▶ _What the task asks_
Although the entries contain pictures, only their text goes into the copy, set down exactly.

▶ _Data_
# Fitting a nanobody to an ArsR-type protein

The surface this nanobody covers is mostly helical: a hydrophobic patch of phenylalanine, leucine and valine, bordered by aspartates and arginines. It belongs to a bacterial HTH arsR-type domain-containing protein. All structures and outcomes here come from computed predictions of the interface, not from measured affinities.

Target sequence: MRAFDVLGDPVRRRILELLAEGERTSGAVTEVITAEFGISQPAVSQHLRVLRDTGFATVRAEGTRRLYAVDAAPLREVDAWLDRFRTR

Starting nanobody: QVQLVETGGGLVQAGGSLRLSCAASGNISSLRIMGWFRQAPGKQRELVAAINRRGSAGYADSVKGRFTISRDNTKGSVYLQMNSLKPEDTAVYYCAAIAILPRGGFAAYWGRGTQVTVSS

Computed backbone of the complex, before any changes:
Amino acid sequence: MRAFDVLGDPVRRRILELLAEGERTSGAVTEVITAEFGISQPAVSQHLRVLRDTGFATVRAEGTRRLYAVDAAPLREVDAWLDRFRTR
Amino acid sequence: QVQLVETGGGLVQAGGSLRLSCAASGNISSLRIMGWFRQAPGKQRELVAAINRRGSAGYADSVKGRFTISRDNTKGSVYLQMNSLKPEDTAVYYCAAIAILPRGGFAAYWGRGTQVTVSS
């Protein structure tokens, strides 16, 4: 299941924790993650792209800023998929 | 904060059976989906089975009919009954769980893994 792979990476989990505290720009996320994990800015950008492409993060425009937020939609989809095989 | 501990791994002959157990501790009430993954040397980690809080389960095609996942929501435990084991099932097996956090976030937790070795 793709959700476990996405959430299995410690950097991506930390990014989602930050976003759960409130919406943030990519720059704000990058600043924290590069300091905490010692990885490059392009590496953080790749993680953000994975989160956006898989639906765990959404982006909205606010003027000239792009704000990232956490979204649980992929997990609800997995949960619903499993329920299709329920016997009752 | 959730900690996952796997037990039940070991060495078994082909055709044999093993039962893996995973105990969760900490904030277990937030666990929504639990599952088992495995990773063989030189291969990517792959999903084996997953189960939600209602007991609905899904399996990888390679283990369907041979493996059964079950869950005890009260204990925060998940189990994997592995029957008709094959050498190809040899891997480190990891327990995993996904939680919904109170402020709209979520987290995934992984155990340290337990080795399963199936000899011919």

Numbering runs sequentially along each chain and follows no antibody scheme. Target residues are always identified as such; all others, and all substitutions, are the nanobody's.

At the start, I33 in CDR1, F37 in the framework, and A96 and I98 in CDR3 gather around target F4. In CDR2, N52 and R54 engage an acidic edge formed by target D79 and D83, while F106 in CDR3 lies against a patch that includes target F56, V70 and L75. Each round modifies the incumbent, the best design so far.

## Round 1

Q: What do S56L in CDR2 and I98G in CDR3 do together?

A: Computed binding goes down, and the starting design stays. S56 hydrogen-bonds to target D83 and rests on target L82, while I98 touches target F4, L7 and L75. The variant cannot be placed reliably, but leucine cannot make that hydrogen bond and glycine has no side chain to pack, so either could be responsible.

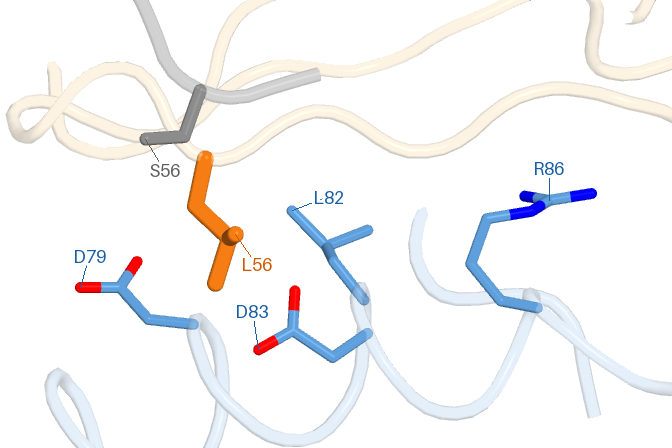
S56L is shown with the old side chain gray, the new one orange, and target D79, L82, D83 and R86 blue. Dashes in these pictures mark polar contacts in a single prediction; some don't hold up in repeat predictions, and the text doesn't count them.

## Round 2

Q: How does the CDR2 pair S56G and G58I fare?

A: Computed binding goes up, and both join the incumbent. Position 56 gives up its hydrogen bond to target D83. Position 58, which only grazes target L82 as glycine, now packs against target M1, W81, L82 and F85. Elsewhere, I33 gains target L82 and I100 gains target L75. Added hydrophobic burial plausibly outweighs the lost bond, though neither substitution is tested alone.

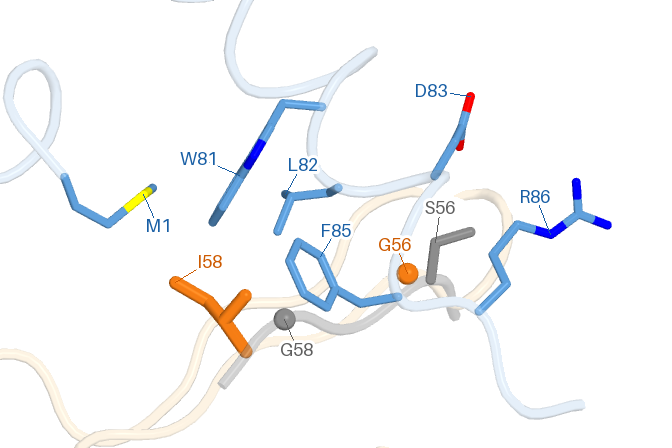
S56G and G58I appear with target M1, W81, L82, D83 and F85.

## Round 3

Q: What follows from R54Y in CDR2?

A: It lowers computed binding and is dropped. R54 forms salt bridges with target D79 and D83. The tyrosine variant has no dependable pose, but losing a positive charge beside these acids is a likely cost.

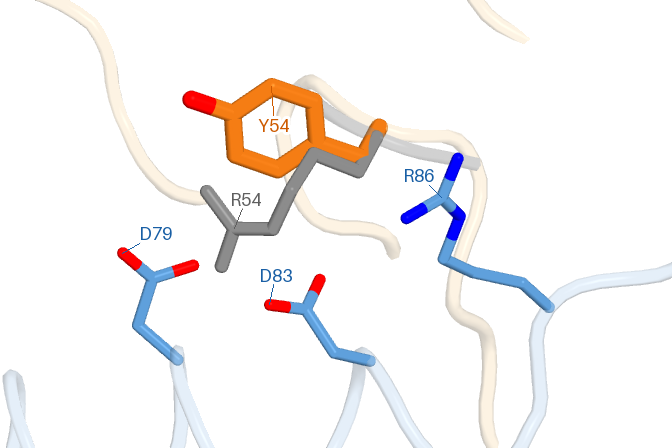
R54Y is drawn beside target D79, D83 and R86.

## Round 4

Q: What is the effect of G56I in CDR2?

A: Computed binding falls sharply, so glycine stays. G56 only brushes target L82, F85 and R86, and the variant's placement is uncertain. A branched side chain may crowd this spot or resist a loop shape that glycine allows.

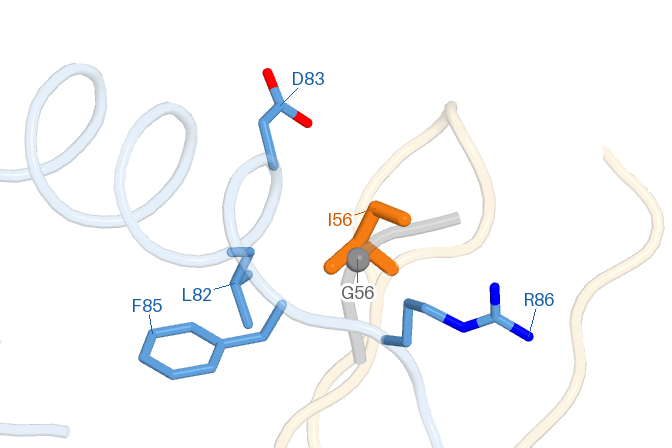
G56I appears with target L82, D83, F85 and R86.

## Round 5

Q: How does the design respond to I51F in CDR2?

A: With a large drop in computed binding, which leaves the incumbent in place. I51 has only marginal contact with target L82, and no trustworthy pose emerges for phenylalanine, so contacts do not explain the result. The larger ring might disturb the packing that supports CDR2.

▶ _Result of this exercise_
# Fitting a nanobody to an ArsR-type protein

The surface this nanobody covers is mostly helical: a hydrophobic patch of phenylalanine, leucine and valine, bordered by aspartates and arginines. It belongs to a bacterial HTH arsR-type domain-containing protein. All structures and outcomes here come from computed predictions of the interface, not from measured affinities.

Target sequence: MRAFDVLGDPVRRRILELLAEGERTSGAVTEVITAEFGISQPAVSQHLRVLRDTGFATVRAEGTRRLYAVDAAPLREVDAWLDRFRTR

Starting nanobody: QVQLVETGGGLVQAGGSLRLSCAASGNISSLRIMGWFRQAPGKQRELVAAINRRGSAGYADSVKGRFTISRDNTKGSVYLQMNSLKPEDTAVYYCAAIAILPRGGFAAYWGRGTQVTVSS

Computed backbone of the complex, before any changes:
Amino acid sequence: MRAFDVLGDPVRRRILELLAEGERTSGAVTEVITAEFGISQPAVSQHLRVLRDTGFATVRAEGTRRLYAVDAAPLREVDAWLDRFRTR
Amino acid sequence: QVQLVETGGGLVQAGGSLRLSCAASGNISSLRIMGWFRQAPGKQRELVAAINRRGSAGYADSVKGRFTISRDNTKGSVYLQMNSLKPEDTAVYYCAAIAILPRGGFAAYWGRGTQVTVSS
């Protein structure tokens, strides 16, 4: 299941924790993650792209800023998929 | 904060059976989906089975009919009954769980893994 792979990476989990505290720009996320994990800015950008492409993060425009937020939609989809095989 | 501990791994002959157990501790009430993954040397980690809080389960095609996942929501435990084991099932097996956090976030937790070795 793709959700476990996405959430299995410690950097991506930390990014989602930050976003759960409130919406943030990519720059704000990058600043924290590069300091905490010692990885490059392009590496953080790749993680953000994975989160956006898989639906765990959404982006909205606010003027000239792009704000990232956490979204649980992929997990609800997995949960619903499993329920299709329920016997009752 | 959730900690996952796997037990039940070991060495078994082909055709044999093993039962893996995973105990969760900490904030277990937030666990929504639990599952088992495995990773063989030189291969990517792959999903084996997953189960939600209602007991609905899904399996990888390679283990369907041979493996059964079950869950005890009260204990925060998940189990994997592995029957008709094959050498190809040899891997480190990891327990995993996904939680919904109170402020709209979520987290995934992984155990340290337990080795399963199936000899011919």

Numbering runs sequentially along each chain and follows no antibody scheme. Target residues are always identified as such; all others, and all substitutions, are the nanobody's.

At the start, I33 in CDR1, F37 in the framework, and A96 and I98 in CDR3 gather around target F4. In CDR2, N52 and R54 engage an acidic edge formed by target D79 and D83, while F106 in CDR3 lies against a patch that includes target F56, V70 and L75. Each round modifies the incumbent, the best design so far.

## Round 1

Q: What do S56L in CDR2 and I98G in CDR3 do together?

A: Computed binding goes down, and the starting design stays. S56 hydrogen-bonds to target D83 and rests on target L82, while I98 touches target F4, L7 and L75. The variant cannot be placed reliably, but leucine cannot make that hydrogen bond and glycine has no side chain to pack, so either could be responsible.

S56L is shown with the old side chain gray, the new one orange, and target D79, L82, D83 and R86 blue. Dashes in these pictures mark polar contacts in a single prediction; some don't hold up in repeat predictions, and the text doesn't count them.

## Round 2

Q: How does the CDR2 pair S56G and G58I fare?

A: Computed binding goes up, and both join the incumbent. Position 56 gives up its hydrogen bond to target D83. Position 58, which only grazes target L82 as glycine, now packs against target M1, W81, L82 and F85. Elsewhere, I33 gains target L82 and I100 gains target L75. Added hydrophobic burial plausibly outweighs the lost bond, though neither substitution is tested alone.

S56G and G58I appear with target M1, W81, L82, D83 and F85.

## Round 3

Q: What follows from R54Y in CDR2?

A: It lowers computed binding and is dropped. R54 forms salt bridges with target D79 and D83. The tyrosine variant has no dependable pose, but losing a positive charge beside these acids is a likely cost.

R54Y is drawn beside target D79, D83 and R86.

## Round 4

Q: What is the effect of G56I in CDR2?

A: Computed binding falls sharply, so glycine stays. G56 only brushes target L82, F85 and R86, and the variant's placement is uncertain. A branched side chain may crowd this spot or resist a loop shape that glycine allows.

G56I appears with target L82, D83, F85 and R86.

## Round 5

Q: How does the design respond to I51F in CDR2?

A: With a large drop in computed binding, which leaves the incumbent in place. I51 has only marginal contact with target L82, and no trustworthy pose emerges for phenylalanine, so contacts do not explain the result. The larger ring might disturb the packing that supports CDR2.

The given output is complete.